WHAT IS BEING ASKED: Reproduce the listing below exactly, minus its pictures.

DATASET RECORDS:
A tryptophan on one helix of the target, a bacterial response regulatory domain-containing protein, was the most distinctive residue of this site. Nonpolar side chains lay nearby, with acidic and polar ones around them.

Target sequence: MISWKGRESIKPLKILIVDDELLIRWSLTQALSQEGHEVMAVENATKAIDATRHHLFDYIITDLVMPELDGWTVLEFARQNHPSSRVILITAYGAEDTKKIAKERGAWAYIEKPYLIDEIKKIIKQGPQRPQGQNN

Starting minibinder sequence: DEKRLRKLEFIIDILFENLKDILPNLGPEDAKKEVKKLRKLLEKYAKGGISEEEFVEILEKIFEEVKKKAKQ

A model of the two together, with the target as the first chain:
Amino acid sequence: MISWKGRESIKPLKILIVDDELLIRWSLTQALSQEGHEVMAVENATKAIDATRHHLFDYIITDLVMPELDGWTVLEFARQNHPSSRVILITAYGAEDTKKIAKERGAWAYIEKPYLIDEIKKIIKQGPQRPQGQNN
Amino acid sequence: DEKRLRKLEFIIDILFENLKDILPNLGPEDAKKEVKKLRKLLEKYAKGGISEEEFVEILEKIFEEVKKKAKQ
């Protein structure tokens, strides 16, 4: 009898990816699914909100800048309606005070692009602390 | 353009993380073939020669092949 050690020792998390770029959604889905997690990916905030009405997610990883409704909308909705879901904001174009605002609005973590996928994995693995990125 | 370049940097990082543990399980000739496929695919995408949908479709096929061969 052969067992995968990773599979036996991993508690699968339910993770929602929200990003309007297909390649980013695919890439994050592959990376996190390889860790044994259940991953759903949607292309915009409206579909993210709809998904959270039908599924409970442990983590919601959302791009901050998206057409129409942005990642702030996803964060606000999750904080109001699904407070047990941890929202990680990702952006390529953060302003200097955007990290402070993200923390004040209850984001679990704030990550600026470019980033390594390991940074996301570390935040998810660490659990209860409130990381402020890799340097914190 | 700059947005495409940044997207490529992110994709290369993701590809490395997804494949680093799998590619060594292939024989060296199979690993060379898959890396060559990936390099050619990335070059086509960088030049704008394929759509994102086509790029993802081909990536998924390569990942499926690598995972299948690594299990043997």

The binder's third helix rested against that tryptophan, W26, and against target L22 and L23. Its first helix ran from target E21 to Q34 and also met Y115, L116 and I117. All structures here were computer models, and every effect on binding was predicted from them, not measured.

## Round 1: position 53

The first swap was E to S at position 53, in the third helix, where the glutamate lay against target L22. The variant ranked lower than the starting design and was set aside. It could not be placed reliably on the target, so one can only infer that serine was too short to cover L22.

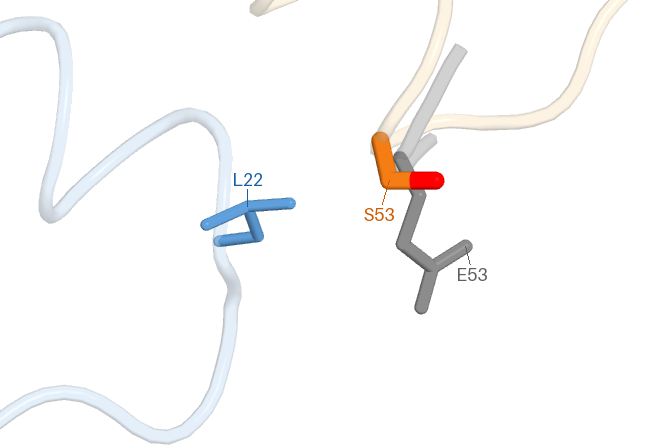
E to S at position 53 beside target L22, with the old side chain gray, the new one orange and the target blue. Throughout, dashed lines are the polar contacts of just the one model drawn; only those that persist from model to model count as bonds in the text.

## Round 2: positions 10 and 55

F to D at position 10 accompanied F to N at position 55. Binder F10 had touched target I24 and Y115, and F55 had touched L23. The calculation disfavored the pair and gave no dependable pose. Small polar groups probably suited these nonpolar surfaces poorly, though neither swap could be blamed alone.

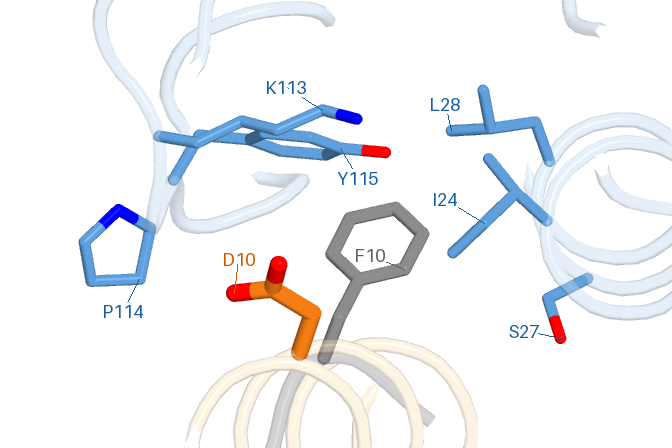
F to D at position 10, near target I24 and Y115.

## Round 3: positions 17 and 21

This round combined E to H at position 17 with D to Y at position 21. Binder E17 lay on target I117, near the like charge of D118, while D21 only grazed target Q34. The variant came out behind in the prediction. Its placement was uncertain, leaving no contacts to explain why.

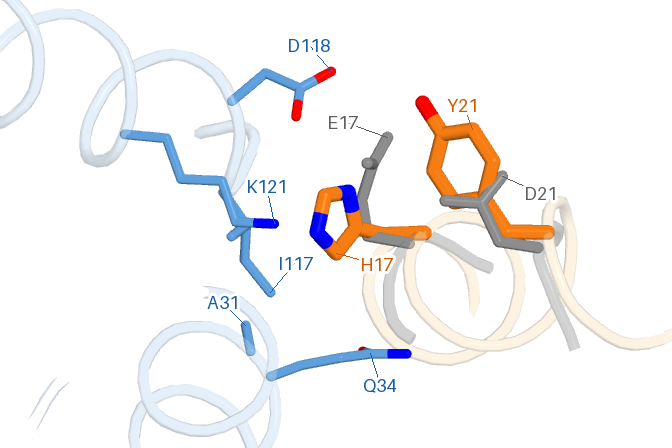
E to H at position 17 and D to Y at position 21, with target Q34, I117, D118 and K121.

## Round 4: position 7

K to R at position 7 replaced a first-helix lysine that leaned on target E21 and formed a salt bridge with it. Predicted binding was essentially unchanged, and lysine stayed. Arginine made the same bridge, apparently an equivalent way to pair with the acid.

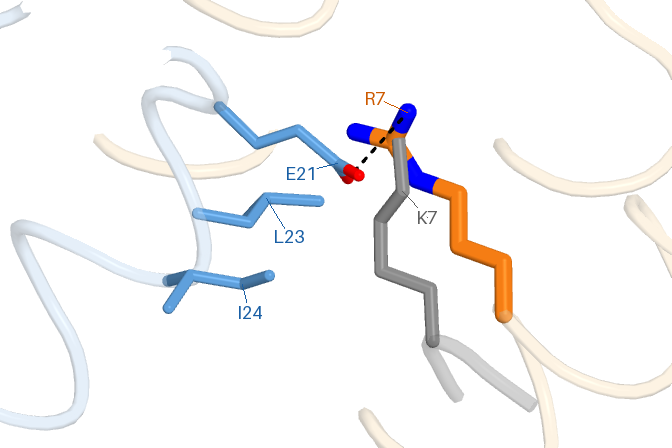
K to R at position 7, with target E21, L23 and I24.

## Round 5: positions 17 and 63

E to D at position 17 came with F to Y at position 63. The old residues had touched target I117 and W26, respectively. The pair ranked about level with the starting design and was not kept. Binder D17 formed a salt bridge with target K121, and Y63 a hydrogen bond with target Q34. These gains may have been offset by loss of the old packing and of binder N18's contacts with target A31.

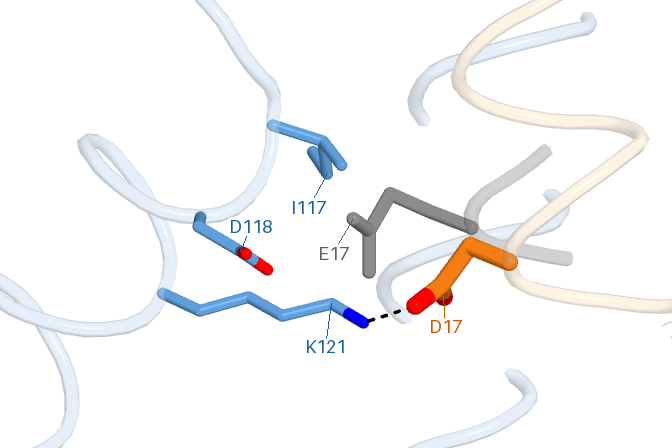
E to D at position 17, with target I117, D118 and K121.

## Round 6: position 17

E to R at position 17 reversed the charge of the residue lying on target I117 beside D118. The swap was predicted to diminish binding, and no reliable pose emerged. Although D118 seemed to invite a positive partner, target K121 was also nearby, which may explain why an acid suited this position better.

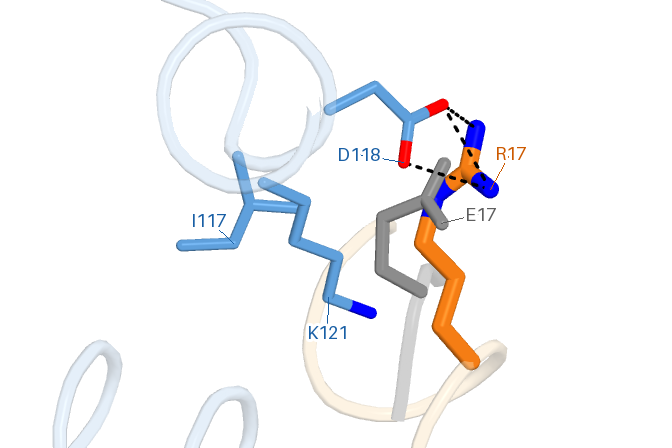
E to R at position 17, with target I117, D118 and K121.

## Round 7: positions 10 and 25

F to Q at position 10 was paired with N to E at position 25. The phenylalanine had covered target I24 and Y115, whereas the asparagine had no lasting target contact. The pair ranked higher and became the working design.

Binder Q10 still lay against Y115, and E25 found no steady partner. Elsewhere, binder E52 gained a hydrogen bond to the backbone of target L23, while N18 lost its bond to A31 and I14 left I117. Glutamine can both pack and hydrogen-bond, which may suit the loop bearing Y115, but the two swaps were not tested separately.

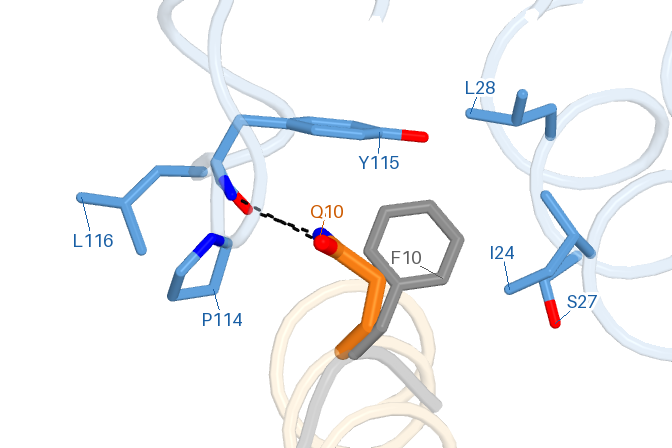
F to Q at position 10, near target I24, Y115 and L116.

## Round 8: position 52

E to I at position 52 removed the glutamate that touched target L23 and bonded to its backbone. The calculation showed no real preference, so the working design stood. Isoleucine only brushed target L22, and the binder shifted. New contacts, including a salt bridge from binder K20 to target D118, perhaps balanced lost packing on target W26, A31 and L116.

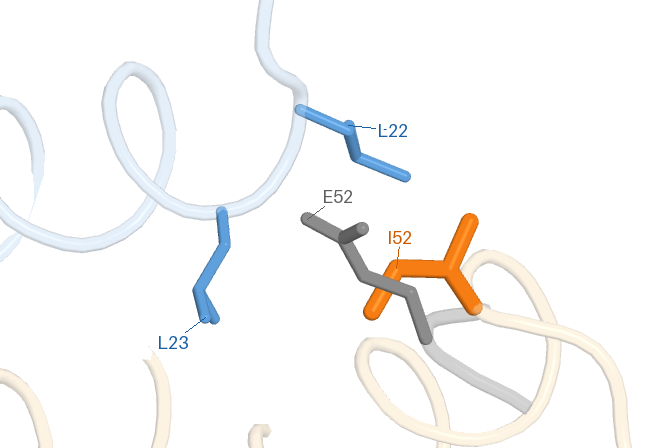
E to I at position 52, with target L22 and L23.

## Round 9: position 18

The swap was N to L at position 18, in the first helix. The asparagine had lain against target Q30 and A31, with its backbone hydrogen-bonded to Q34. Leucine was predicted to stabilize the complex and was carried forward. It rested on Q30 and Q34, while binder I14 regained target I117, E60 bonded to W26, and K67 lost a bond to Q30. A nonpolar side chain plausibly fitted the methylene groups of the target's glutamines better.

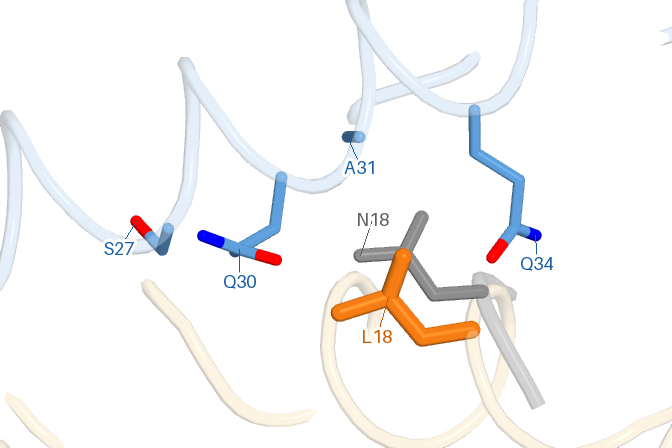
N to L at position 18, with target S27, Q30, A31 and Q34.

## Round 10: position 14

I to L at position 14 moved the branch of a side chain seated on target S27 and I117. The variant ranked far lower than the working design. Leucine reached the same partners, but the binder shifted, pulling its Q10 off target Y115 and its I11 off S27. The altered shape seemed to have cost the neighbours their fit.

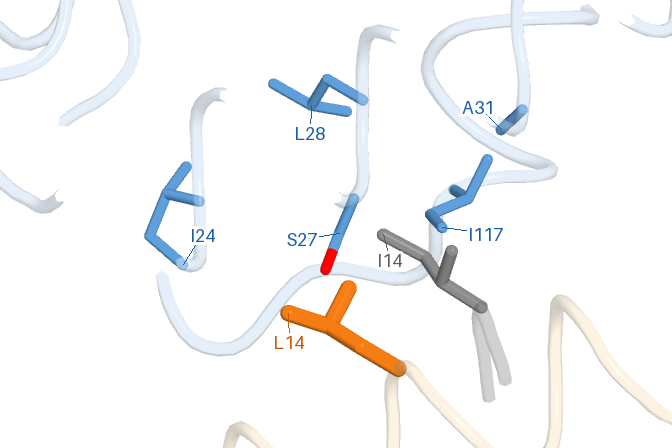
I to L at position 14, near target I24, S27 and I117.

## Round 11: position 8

REPLY:
A tryptophan on one helix of the target, a bacterial response regulatory domain-containing protein, was the most distinctive residue of this site. Nonpolar side chains lay nearby, with acidic and polar ones around them.

Target sequence: MISWKGRESIKPLKILIVDDELLIRWSLTQALSQEGHEVMAVENATKAIDATRHHLFDYIITDLVMPELDGWTVLEFARQNHPSSRVILITAYGAEDTKKIAKERGAWAYIEKPYLIDEIKKIIKQGPQRPQGQNN

Starting minibinder sequence: DEKRLRKLEFIIDILFENLKDILPNLGPEDAKKEVKKLRKLLEKYAKGGISEEEFVEILEKIFEEVKKKAKQ

A model of the two together, with the target as the first chain:
Amino acid sequence: MISWKGRESIKPLKILIVDDELLIRWSLTQALSQEGHEVMAVENATKAIDATRHHLFDYIITDLVMPELDGWTVLEFARQNHPSSRVILITAYGAEDTKKIAKERGAWAYIEKPYLIDEIKKIIKQGPQRPQGQNN
Amino acid sequence: DEKRLRKLEFIIDILFENLKDILPNLGPEDAKKEVKKLRKLLEKYAKGGISEEEFVEILEKIFEEVKKKAKQ
């Protein structure tokens, strides 16, 4: 009898990816699914909100800048309606005070692009602390 | 353009993380073939020669092949 050690020792998390770029959604889905997690990916905030009405997610990883409704909308909705879901904001174009605002609005973590996928994995693995990125 | 370049940097990082543990399980000739496929695919995408949908479709096929061969 052969067992995968990773599979036996991993508690699968339910993770929602929200990003309007297909390649980013695919890439994050592959990376996190390889860790044994259940991953759903949607292309915009409206579909993210709809998904959270039908599924409970442990983590919601959302791009901050998206057409129409942005990642702030996803964060606000999750904080109001699904407070047990941890929202990680990702952006390529953060302003200097955007990290402070993200923390004040209850984001679990704030990550600026470019980033390594390991940074996301570390935040998810660490659990209860409130990381402020890799340097914190 | 700059947005495409940044997207490529992110994709290369993701590809490395997804494949680093799998590619060594292939024989060296199979690993060379898959890396060559990936390099050619990335070059086509960088030049704008394929759509994102086509790029993802081909990536998924390569990942499926690598995972299948690594299990043997």

The binder's third helix rested against that tryptophan, W26, and against target L22 and L23. Its first helix ran from target E21 to Q34 and also met Y115, L116 and I117. All structures here were computer models, and every effect on binding was predicted from them, not measured.

## Round 1: position 53

The first swap was E to S at position 53, in the third helix, where the glutamate lay against target L22. The variant ranked lower than the starting design and was set aside. It could not be placed reliably on the target, so one can only infer that serine was too short to cover L22.

E to S at position 53 beside target L22, with the old side chain gray, the new one orange and the target blue. Throughout, dashed lines are the polar contacts of just the one model drawn; only those that persist from model to model count as bonds in the text.

## Round 2: positions 10 and 55

F to D at position 10 accompanied F to N at position 55. Binder F10 had touched target I24 and Y115, and F55 had touched L23. The calculation disfavored the pair and gave no dependable pose. Small polar groups probably suited these nonpolar surfaces poorly, though neither swap could be blamed alone.

F to D at position 10, near target I24 and Y115.

## Round 3: positions 17 and 21

This round combined E to H at position 17 with D to Y at position 21. Binder E17 lay on target I117, near the like charge of D118, while D21 only grazed target Q34. The variant came out behind in the prediction. Its placement was uncertain, leaving no contacts to explain why.

E to H at position 17 and D to Y at position 21, with target Q34, I117, D118 and K121.

## Round 4: position 7

K to R at position 7 replaced a first-helix lysine that leaned on target E21 and formed a salt bridge with it. Predicted binding was essentially unchanged, and lysine stayed. Arginine made the same bridge, apparently an equivalent way to pair with the acid.

K to R at position 7, with target E21, L23 and I24.

## Round 5: positions 17 and 63

E to D at position 17 came with F to Y at position 63. The old residues had touched target I117 and W26, respectively. The pair ranked about level with the starting design and was not kept. Binder D17 formed a salt bridge with target K121, and Y63 a hydrogen bond with target Q34. These gains may have been offset by loss of the old packing and of binder N18's contacts with target A31.

E to D at position 17, with target I117, D118 and K121.

## Round 6: position 17

E to R at position 17 reversed the charge of the residue lying on target I117 beside D118. The swap was predicted to diminish binding, and no reliable pose emerged. Although D118 seemed to invite a positive partner, target K121 was also nearby, which may explain why an acid suited this position better.

E to R at position 17, with target I117, D118 and K121.

## Round 7: positions 10 and 25

F to Q at position 10 was paired with N to E at position 25. The phenylalanine had covered target I24 and Y115, whereas the asparagine had no lasting target contact. The pair ranked higher and became the working design.

Binder Q10 still lay against Y115, and E25 found no steady partner. Elsewhere, binder E52 gained a hydrogen bond to the backbone of target L23, while N18 lost its bond to A31 and I14 left I117. Glutamine can both pack and hydrogen-bond, which may suit the loop bearing Y115, but the two swaps were not tested separately.

F to Q at position 10, near target I24, Y115 and L116.

## Round 8: position 52

E to I at position 52 removed the glutamate that touched target L23 and bonded to its backbone. The calculation showed no real preference, so the working design stood. Isoleucine only brushed target L22, and the binder shifted. New contacts, including a salt bridge from binder K20 to target D118, perhaps balanced lost packing on target W26, A31 and L116.

E to I at position 52, with target L22 and L23.

## Round 9: position 18

The swap was N to L at position 18, in the first helix. The asparagine had lain against target Q30 and A31, with its backbone hydrogen-bonded to Q34. Leucine was predicted to stabilize the complex and was carried forward. It rested on Q30 and Q34, while binder I14 regained target I117, E60 bonded to W26, and K67 lost a bond to Q30. A nonpolar side chain plausibly fitted the methylene groups of the target's glutamines better.

N to L at position 18, with target S27, Q30, A31 and Q34.

## Round 10: position 14

I to L at position 14 moved the branch of a side chain seated on target S27 and I117. The variant ranked far lower than the working design. Leucine reached the same partners, but the binder shifted, pulling its Q10 off target Y115 and its I11 off S27. The altered shape seemed to have cost the neighbours their fit.

I to L at position 14, near target I24, S27 and I117.

## Round 11: position 8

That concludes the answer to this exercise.